Ponerse un traje es casi un ritual. La estructura de la chaqueta, la caída del pantalón, el nudo de la corbata perfectamente ajustado… Son pasos que construyen una armadura para afrontar una reunión importante, una celebración o simplemente un día que exige lo mejor de uno mismo. Pero para mí, el verdadero momento de transformación, ese instante en que el conjunto cobra vida y se vuelve verdaderamente mío, llega con un pequeño clic metálico: el de mis gemelos joya.
En una ciudad como Vigo, donde el estilo a menudo se inclina hacia una elegancia más relajada y funcional, el acto de vestir un traje con todos sus complementos es una declaración de intenciones. Y para mí, esa declaración se concentra en mis puños. Poseo varios pares, pero mis favoritos son unos de plata de ley, de diseño clásico y atemporal, con una pequeña y discreta incrustación de ónix negro. No son ostentosos, ni pretenden llamar la atención de forma evidente. Su valor es mucho más íntimo.
El momento de asegurar los puños de una camisa de doble ojal es mi pausa antes de salir al mundo.
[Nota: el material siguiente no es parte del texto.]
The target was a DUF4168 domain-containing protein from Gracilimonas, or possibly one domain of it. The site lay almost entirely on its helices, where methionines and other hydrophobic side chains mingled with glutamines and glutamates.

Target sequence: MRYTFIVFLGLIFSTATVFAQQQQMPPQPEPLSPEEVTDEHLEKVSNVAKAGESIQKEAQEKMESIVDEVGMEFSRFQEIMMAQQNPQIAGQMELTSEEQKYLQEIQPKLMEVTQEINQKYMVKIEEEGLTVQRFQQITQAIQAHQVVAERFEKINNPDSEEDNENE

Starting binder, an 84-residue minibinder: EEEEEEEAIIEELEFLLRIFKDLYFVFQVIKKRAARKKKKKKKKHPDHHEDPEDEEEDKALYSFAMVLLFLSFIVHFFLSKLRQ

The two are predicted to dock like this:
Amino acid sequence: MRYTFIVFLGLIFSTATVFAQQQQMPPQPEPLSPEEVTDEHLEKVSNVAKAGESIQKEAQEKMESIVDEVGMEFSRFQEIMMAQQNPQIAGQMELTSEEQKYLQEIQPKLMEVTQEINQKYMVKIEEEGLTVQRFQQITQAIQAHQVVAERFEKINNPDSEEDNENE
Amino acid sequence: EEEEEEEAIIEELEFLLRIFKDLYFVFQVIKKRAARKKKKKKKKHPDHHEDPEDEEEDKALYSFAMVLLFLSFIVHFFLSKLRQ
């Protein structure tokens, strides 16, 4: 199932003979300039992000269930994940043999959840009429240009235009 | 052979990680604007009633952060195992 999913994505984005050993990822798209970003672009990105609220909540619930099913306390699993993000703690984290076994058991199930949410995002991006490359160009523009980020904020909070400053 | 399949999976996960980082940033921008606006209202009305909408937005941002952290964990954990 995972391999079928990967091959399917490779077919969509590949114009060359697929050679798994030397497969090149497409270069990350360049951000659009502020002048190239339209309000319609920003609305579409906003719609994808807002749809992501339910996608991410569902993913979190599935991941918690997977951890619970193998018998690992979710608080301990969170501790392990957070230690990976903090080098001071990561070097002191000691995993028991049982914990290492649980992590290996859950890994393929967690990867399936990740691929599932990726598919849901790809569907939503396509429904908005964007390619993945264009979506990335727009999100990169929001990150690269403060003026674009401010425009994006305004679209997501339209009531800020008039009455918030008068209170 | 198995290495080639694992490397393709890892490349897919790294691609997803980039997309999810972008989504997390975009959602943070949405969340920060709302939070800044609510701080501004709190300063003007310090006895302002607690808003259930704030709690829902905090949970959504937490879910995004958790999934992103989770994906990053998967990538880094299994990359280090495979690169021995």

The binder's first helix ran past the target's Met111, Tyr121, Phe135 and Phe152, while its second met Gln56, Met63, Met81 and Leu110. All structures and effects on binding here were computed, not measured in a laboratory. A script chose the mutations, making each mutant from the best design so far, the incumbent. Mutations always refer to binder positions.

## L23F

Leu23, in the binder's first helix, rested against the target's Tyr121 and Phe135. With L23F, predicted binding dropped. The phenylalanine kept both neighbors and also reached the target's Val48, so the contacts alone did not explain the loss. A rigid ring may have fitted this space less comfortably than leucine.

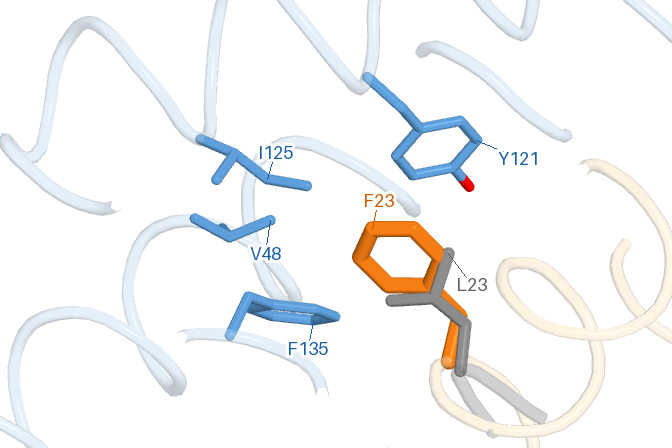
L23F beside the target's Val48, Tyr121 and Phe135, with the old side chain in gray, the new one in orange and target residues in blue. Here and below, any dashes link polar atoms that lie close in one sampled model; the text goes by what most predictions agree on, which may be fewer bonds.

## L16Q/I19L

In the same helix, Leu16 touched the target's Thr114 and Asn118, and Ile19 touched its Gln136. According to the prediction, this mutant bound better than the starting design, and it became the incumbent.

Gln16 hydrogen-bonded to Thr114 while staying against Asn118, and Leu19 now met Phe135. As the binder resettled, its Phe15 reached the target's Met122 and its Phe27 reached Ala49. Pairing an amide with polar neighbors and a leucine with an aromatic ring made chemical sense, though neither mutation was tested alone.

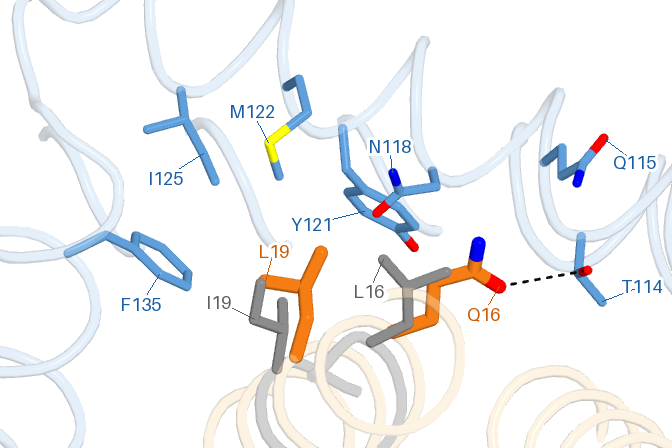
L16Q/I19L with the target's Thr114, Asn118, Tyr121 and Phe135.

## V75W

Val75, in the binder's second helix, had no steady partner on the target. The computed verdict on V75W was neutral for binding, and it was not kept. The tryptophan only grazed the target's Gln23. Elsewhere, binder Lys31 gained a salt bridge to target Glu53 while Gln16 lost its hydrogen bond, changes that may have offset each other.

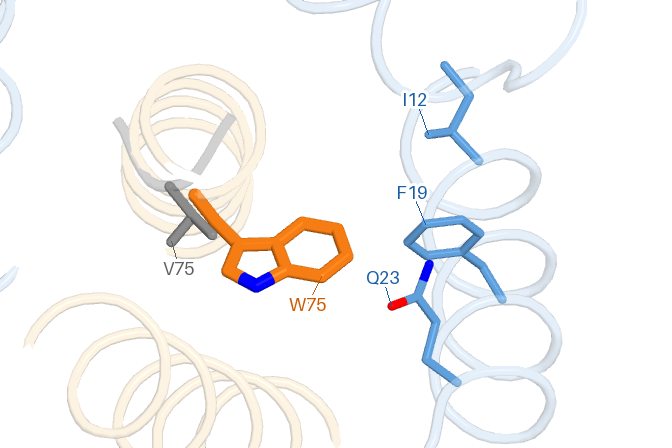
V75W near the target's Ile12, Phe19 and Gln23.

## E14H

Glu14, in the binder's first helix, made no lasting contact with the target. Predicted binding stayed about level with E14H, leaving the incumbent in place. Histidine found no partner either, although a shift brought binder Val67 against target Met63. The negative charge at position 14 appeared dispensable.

Es un gesto metódico, casi ceremonial. Mientras doblo la tela y paso el pequeño poste a través de los ojales, siento cómo se asienta todo. El clic seco y satisfactorio del cierre es la señal de que estoy listo. Ese pequeño peso en mis muñecas, el destello sutil de la piedra pulida cuando la luz la roza, es una fuente de confianza silenciosa. Es un secreto entre la tela y yo, un recordatorio de que la elegancia reside en los detalles que no todos ven, pero que uno mismo siente.
Para mí, llevar estos gemelos es mucho más que una simple cuestión de moda. Es un gesto de respeto por la ocasión y por mí mismo. Es un pequeño homenaje a una forma más clásica de entender el vestir, un contrapunto a la prisa y la uniformidad del mundo moderno. En el lienzo que es un traje oscuro, los gemelos son mi firma personal, el único punto de joyería que me permito y que concentra todo mi estilo.
Mientras que el traje me da la estructura y la formalidad, son mis gemelos los que le aportan el alma. Son ese detalle final que, sin pronunciar una sola palabra, lo dice absolutamente todo.